Avec la disparition de Pharaon, véritable incarnation terrestre du dieu créateur, l'Egypte entrait dans une phase de chaos dont le célèbre historien grec Manéthon se fit ultérieurement l'écho, assumant que quelques soixante-dix rois de Memphis se seraient succédés alors à la tête du royaume, en moins de soixante-dix jours. En réalité, seuls six souverains mentionnés au sein de la liste royale du temple de Séthi I à Abydos et du Papyrus de Turin auraient formé la VIIème dynastie. La durée totale de leurs règnes, certes brève, aurait toutefois excédé les soixante-dix jours dont parle Manéthon pour avoisiner les quelques années.

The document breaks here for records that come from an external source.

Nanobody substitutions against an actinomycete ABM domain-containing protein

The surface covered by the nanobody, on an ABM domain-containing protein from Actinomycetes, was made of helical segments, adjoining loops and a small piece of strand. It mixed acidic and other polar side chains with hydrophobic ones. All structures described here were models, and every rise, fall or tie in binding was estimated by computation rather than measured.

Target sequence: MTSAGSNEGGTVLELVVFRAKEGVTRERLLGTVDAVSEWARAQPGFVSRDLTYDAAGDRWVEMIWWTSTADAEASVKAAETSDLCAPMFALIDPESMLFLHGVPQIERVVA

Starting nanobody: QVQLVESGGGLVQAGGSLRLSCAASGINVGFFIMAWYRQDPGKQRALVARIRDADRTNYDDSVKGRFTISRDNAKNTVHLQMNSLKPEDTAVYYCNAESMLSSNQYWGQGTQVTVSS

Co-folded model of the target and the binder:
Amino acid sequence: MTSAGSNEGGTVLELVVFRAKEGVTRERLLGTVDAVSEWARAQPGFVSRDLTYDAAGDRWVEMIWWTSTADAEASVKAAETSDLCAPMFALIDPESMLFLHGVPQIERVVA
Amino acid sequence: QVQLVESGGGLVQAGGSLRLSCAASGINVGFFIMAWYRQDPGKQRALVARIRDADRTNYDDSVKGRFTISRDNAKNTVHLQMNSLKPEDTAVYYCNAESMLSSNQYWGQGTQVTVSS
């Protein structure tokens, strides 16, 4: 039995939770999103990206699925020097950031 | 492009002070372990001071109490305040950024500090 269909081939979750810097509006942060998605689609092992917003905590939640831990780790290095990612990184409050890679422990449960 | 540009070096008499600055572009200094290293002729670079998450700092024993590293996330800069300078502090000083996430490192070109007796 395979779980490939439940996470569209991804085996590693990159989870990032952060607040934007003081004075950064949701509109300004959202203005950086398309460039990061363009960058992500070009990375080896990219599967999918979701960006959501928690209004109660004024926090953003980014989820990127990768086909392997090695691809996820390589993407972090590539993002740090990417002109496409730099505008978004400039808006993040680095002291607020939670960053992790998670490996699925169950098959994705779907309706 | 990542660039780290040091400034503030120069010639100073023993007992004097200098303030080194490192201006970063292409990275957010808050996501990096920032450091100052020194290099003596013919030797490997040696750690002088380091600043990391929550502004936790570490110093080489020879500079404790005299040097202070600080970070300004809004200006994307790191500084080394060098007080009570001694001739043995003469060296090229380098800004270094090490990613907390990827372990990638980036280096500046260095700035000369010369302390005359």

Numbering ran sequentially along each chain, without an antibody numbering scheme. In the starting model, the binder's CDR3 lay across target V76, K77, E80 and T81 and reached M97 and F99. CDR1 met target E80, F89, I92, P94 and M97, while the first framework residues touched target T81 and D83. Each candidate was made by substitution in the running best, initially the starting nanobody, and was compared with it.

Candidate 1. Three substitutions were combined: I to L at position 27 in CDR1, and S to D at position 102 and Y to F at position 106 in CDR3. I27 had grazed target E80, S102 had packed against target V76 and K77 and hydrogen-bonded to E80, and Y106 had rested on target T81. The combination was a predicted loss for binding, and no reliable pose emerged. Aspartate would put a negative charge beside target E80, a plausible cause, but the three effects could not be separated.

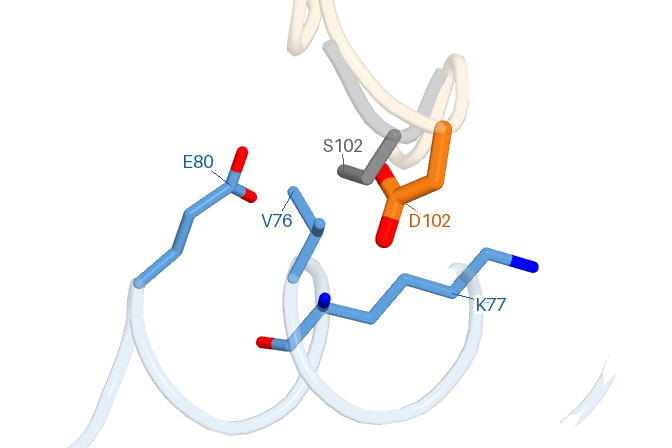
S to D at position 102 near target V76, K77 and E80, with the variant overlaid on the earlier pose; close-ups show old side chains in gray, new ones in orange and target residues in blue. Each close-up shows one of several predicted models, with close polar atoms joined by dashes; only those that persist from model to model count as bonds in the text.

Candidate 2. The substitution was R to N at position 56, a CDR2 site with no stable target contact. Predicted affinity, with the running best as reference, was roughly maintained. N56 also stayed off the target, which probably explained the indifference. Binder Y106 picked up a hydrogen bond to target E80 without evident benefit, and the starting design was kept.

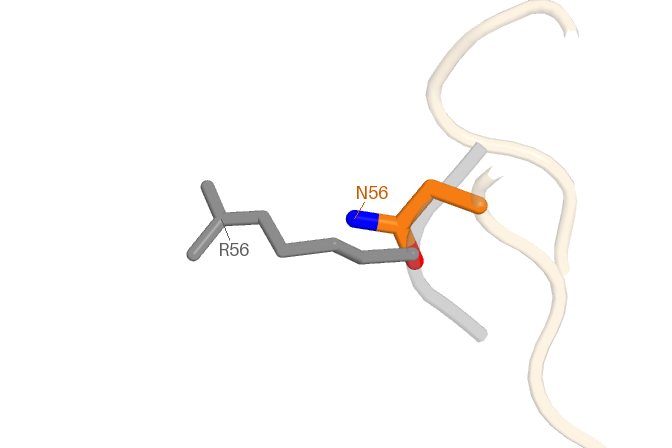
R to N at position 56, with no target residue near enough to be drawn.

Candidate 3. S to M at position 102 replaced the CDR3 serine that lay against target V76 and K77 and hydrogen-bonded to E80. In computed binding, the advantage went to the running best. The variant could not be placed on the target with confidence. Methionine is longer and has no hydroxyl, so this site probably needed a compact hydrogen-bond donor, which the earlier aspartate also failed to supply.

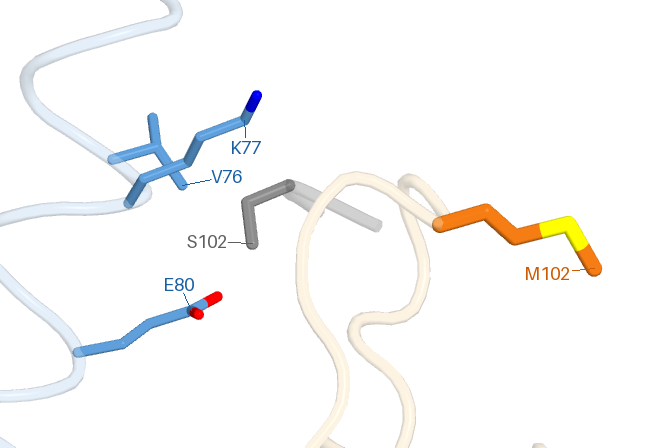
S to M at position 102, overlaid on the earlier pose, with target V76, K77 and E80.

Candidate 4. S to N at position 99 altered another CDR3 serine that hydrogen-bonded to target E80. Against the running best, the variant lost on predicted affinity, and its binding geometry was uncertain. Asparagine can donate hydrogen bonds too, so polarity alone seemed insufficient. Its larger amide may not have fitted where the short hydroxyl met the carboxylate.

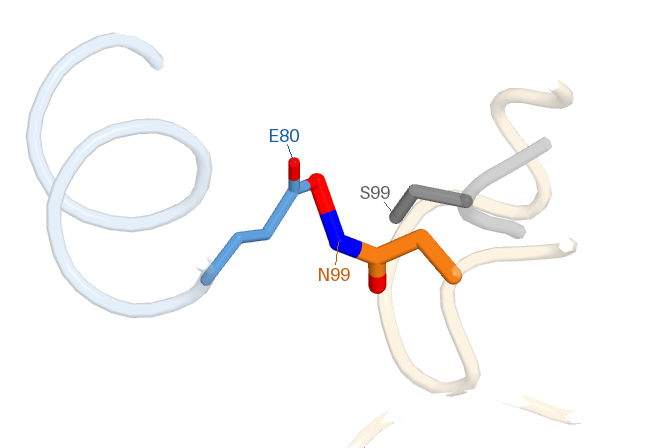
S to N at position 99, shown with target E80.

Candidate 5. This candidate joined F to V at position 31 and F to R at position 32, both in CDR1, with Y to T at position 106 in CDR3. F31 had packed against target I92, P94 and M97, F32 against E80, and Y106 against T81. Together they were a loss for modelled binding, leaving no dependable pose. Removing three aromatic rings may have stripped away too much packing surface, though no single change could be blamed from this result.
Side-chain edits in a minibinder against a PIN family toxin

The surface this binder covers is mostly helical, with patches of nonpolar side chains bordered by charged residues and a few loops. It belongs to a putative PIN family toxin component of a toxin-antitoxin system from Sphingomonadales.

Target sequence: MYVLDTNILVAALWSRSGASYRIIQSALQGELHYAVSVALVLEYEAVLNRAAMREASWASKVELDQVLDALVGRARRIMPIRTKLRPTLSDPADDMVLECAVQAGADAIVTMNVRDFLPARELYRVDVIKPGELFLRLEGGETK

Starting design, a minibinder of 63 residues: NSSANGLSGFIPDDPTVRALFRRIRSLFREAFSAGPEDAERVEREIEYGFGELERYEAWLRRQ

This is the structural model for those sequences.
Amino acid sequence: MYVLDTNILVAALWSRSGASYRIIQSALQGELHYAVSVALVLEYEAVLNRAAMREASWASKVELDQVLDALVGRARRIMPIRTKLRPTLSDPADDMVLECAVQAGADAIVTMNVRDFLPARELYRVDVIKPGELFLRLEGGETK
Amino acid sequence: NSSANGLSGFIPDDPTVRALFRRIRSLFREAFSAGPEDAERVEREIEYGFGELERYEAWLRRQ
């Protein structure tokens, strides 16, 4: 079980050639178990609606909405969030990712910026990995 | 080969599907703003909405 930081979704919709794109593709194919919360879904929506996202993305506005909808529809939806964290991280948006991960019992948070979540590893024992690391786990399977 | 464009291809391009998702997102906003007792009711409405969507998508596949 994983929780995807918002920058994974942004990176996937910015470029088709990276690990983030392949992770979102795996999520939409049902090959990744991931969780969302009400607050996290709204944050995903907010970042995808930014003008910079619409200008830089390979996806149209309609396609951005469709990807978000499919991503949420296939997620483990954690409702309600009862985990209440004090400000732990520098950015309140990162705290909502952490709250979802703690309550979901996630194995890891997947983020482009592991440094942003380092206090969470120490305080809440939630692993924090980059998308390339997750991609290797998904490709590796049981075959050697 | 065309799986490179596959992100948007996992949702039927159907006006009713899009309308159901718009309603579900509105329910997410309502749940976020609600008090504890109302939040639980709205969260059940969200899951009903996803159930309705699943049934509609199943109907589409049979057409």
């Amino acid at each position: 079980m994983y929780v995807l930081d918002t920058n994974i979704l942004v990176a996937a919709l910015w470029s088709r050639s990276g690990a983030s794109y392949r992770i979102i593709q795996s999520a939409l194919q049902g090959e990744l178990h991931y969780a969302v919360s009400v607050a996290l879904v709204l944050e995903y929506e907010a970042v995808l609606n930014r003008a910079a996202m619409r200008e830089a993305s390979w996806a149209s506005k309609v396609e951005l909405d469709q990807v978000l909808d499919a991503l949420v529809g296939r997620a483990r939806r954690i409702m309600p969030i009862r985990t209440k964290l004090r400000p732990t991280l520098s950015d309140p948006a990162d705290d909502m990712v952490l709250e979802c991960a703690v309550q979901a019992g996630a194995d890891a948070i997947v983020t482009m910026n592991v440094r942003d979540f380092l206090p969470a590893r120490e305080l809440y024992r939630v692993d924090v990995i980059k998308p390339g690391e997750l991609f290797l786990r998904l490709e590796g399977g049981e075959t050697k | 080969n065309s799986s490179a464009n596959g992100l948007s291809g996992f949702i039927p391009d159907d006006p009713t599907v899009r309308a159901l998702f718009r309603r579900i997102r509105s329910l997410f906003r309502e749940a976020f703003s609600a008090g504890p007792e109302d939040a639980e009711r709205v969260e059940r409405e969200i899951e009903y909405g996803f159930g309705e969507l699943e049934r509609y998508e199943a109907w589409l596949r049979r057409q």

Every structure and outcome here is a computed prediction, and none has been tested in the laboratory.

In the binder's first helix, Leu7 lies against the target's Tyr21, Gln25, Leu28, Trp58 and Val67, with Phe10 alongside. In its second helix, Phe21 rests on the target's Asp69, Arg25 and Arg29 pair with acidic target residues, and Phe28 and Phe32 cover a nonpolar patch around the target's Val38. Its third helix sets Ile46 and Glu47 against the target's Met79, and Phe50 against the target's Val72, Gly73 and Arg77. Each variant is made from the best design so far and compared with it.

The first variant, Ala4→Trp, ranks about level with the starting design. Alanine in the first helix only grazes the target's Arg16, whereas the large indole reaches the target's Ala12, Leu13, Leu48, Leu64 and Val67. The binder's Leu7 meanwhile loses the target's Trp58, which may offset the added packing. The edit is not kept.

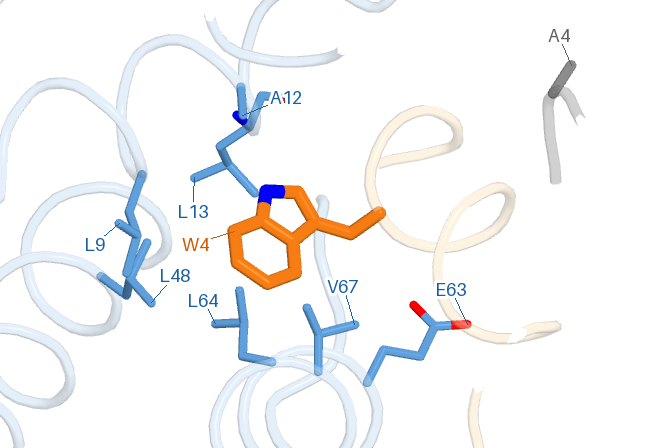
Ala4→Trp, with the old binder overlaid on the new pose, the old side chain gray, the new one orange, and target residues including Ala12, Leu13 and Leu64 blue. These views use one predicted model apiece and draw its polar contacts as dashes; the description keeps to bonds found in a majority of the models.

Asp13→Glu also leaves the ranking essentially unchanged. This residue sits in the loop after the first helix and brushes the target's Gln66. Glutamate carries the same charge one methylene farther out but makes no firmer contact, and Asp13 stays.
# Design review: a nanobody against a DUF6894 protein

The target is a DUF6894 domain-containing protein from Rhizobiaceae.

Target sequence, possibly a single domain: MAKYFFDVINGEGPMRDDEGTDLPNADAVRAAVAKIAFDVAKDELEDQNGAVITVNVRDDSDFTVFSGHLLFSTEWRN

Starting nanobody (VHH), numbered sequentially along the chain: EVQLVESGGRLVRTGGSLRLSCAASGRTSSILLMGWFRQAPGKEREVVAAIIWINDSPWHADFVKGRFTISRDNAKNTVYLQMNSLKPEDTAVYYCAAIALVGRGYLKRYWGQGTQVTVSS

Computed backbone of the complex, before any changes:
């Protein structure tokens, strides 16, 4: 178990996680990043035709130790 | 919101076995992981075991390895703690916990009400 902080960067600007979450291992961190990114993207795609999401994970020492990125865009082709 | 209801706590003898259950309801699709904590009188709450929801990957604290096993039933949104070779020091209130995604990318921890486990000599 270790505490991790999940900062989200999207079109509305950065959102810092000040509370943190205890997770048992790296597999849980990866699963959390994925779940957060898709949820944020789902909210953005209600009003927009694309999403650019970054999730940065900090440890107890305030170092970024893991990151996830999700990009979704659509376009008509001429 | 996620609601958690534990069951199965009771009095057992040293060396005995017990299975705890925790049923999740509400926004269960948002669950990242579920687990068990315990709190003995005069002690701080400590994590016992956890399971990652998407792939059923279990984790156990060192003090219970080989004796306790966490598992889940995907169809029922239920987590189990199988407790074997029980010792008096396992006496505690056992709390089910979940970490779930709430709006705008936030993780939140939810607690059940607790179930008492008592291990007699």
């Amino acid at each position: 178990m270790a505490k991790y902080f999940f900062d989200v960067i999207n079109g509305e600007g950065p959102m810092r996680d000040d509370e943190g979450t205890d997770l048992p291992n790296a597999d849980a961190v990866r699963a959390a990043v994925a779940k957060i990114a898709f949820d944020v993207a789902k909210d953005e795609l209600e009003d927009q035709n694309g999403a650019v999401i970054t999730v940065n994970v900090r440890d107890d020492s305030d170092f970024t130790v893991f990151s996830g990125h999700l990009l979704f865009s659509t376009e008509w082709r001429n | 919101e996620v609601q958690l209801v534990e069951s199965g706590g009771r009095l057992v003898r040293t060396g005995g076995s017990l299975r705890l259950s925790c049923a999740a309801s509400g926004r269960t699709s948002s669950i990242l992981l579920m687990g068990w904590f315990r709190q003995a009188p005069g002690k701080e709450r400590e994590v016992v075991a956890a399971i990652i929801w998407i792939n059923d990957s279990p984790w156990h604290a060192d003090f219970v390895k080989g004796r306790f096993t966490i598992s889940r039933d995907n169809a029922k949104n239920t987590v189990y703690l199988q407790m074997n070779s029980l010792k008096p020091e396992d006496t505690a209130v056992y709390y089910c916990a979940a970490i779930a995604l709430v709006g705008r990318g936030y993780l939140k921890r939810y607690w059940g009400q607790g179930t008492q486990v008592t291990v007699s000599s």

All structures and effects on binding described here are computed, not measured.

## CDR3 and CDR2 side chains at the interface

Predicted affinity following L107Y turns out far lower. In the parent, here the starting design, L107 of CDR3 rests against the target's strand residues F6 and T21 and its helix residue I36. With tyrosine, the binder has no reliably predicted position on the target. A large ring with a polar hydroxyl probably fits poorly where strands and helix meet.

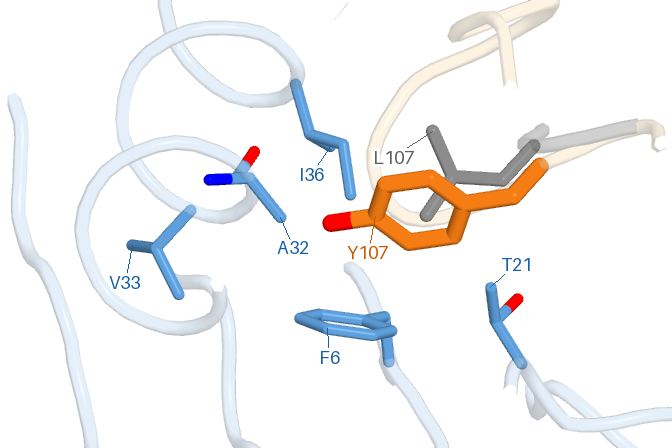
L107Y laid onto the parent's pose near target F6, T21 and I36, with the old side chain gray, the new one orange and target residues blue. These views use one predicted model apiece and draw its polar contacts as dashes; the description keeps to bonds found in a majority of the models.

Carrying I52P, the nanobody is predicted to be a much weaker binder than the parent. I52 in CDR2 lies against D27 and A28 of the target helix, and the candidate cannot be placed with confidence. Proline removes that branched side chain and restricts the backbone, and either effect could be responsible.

Les rois de la VIIIème dynastie, qui se considéraient comme les héritiers légitimes de ceux des VIème et VIIème dynasties, furent au nombre de trois ou cinq selon le Papyrus de Turin et diverses sources manéthoniennes ; au nombre de vingt-cinq en revanche à en croire la liste royale d'Abydos. Ils régnèrent depuis la capitale Memphis une trentaine d'années environ. Parmi eux figurent Qakarê Aba, qui choisit d'implanter sa pyramide - l'ultime pyramide à textes - à Saqqarah Sud, soit à relative proximité du complexe funéraire de Pépi II, l'un des tous derniers souverains de la VIème dynastie.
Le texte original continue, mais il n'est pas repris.